Compositional API Recommendation for Library-Oriented Code Generation

TL;DR

CAPIR (Compositional API Recommendation), which adopts a “divide-and-conquer” strategy to recommend APIs for coarse-grained requirements, is proposed and Experimental results on these benchmarks, demonstrate the effectiveness of CAPIR in comparison to existing baselines.

Abstract

Large language models (LLMs) have achieved exceptional performance in code generation. However, the performance remains unsatisfactory in generating library-oriented code, especially for the libraries not present in the training data of LLMs. Previous work utilizes API recommendation technology to help LLMs use libraries: it retrieves APIs related to the user requirements, then leverages them as context to prompt LLMs. However, developmental requirements can be coarse-grained, requiring a combination of multiple fine-grained APIs. This granularity inconsistency makes API recommendation a challenging task. To address this, we propose CAPIR (Compositional API Recommendation), which adopts a "divide-and-conquer" strategy to recommend APIs for coarse-grained requirements. Specifically, CAPIR employs an LLM-based Decomposer to break down a coarse-grained task description into several detailed subtasks.

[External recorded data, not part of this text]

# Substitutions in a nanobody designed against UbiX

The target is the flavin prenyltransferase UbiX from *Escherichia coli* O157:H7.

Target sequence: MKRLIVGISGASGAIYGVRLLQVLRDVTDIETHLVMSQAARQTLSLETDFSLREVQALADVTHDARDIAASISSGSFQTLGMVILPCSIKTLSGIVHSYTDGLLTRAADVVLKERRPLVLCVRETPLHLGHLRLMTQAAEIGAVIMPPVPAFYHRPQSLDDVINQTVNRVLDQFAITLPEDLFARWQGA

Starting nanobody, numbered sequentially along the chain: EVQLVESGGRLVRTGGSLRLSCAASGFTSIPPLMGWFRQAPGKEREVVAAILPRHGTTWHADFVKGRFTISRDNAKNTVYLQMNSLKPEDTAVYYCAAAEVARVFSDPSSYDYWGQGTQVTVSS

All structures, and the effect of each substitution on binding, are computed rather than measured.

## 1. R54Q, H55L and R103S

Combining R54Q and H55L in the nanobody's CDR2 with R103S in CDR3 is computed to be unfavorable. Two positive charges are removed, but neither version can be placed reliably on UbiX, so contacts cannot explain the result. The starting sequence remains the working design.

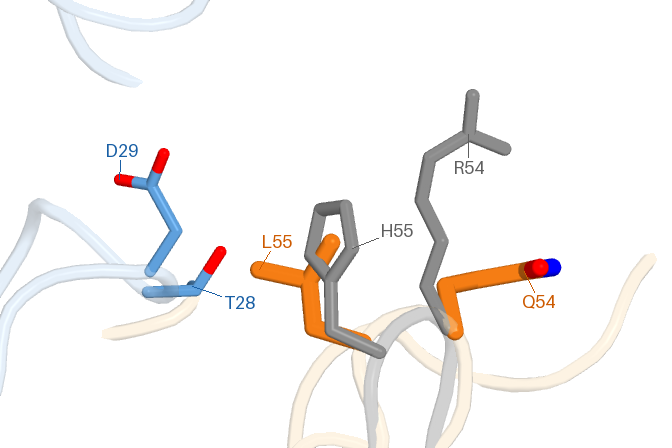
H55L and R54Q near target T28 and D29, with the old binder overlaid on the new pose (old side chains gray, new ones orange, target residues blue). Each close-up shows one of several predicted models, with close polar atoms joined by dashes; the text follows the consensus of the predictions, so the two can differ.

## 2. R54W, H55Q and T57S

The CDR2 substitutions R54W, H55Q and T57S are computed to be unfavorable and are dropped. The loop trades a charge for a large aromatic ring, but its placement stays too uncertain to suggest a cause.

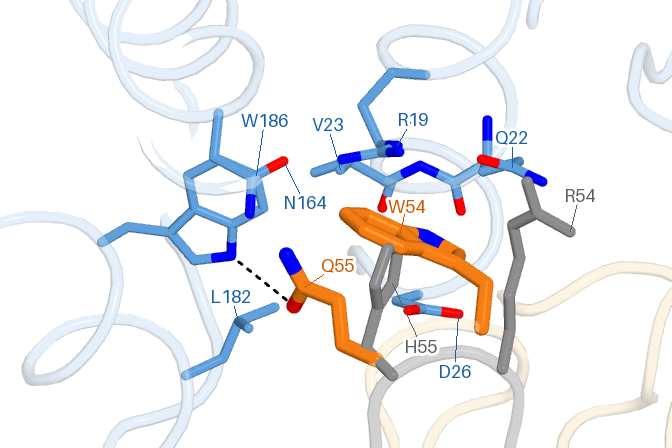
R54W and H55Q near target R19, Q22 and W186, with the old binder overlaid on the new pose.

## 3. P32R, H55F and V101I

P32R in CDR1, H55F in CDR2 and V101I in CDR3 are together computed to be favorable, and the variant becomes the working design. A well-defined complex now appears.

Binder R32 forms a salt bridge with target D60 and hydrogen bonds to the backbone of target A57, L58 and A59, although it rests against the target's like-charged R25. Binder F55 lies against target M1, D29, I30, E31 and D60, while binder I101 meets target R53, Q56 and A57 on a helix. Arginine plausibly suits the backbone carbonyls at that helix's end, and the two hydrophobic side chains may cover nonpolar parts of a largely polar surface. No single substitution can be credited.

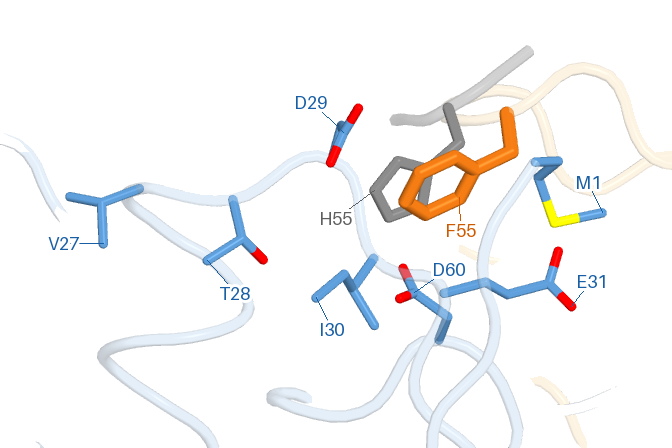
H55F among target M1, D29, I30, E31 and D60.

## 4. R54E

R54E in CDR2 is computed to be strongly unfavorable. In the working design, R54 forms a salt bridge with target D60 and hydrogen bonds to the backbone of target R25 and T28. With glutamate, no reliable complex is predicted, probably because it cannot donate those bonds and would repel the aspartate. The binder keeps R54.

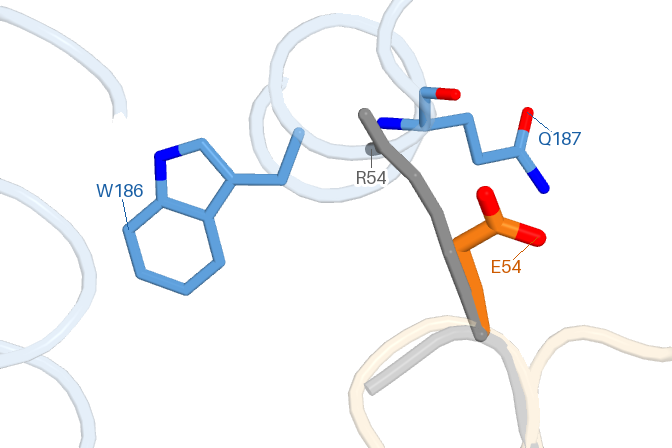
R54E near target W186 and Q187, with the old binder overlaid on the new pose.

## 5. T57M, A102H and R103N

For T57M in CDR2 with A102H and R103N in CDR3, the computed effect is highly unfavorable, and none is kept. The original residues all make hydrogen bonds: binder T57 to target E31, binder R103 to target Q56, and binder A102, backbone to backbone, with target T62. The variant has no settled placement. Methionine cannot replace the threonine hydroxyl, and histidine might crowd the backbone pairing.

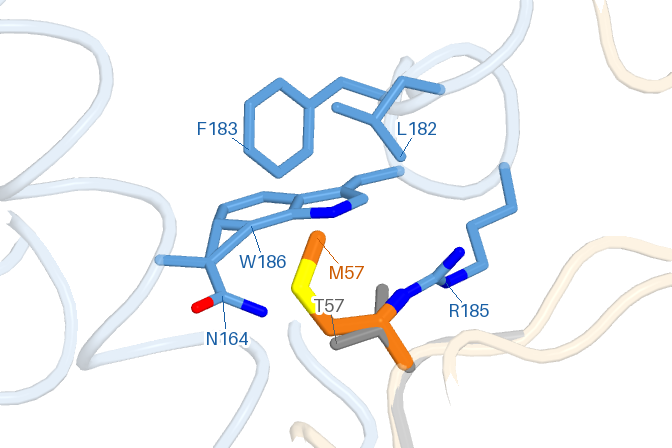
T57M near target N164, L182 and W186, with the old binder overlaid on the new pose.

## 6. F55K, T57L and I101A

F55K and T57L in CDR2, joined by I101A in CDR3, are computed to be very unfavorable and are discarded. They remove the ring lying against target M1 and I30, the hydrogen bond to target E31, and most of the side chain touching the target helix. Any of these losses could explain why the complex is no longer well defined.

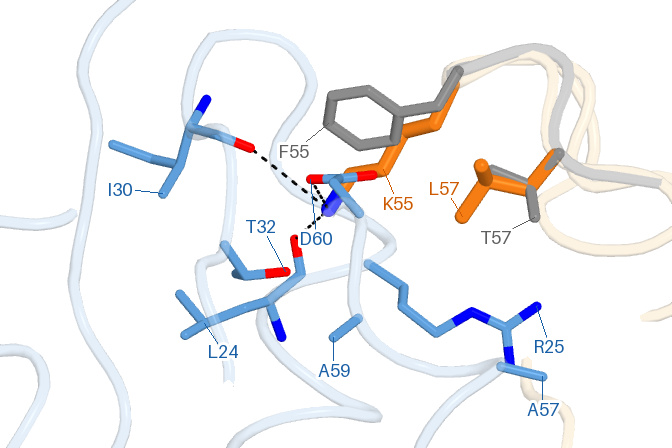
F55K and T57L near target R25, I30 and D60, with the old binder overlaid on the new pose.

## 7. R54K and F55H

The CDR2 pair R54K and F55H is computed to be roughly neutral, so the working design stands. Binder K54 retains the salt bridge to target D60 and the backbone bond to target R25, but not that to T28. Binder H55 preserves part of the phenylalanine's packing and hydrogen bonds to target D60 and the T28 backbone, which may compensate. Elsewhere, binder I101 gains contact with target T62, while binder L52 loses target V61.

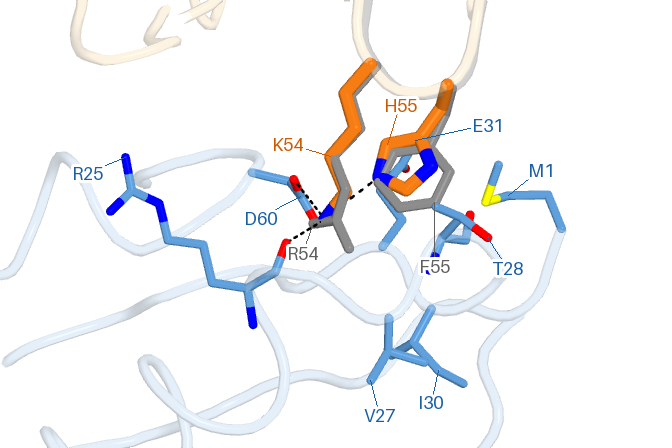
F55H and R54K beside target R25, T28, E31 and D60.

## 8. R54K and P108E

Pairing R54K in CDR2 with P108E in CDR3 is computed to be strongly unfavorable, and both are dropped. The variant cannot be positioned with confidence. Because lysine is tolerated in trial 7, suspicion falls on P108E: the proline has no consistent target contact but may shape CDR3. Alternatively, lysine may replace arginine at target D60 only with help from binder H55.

Then, CAPIR applies an embedding-based Retriever to identify relevant APIs corresponding to each subtask. Moreover, CAPIR leverages an LLM-based Reranker to filter out redundant APIs and provides the final recommendation. To facilitate the evaluation of API recommendation methods on coarse-grained requirements, we present two challenging benchmarks, RAPID (Recommend APIs based on Documentation) and LOCG (Library-Oriented Code Generation). Experimental results on these benchmarks, demonstrate the effectiveness of CAPIR in comparison to existing baselines. Specifically, on RAPID's Torchdata-AR dataset, compared to the state-of-the-art API recommendation approach, CAPIR improves recall@5 from 18.7% to 43.2% and precision@5 from 15.5% to 37.1%. On LOCG's Torchdata-Code dataset, compared to code generation without API recommendation, CAPIR improves pass@100 from 16.0% to 28.0%.

Figures (5)

• Figure 1: An example of library-oriented code generation with LLMs. The gray parts are the generated codes. (a) Due to the lack of API information, LLM generates code that looks reasonable but cannot be executed correctly. (b) Directly using the requirement to retrieve APIs from document, LLM still generates the wrong code. (c) CAPIR Decomposes the task in to subtasks, retrieves APIs from document for each subtask, makes LLM generate the correct code.
• Figure 2: Overview of our compositional API recommendation.
• Figure 3: Recall@k and precision@k of CAPIR with and without key components on Torchdata-AR. Removing any part would lead to a decline in CAPIR's performance.
• Figure 4: API recommendation results for two cases. (a) CAPIR decomposes the task into the appropriate granularity and effectively recommends the correct APIs from the documentation. (b) CAPIR does not precisely decompose the task into subtasks of optimal granularity, but the decomposition still enhances the effectiveness of API recommendation.
• Figure 5: Visualization of all the API embeddings of Torchdata. The APIs corresponding to a coarse-grained task are scattered in different locations, indicates the necessity of decomposing tasks into subtasks for retrieval.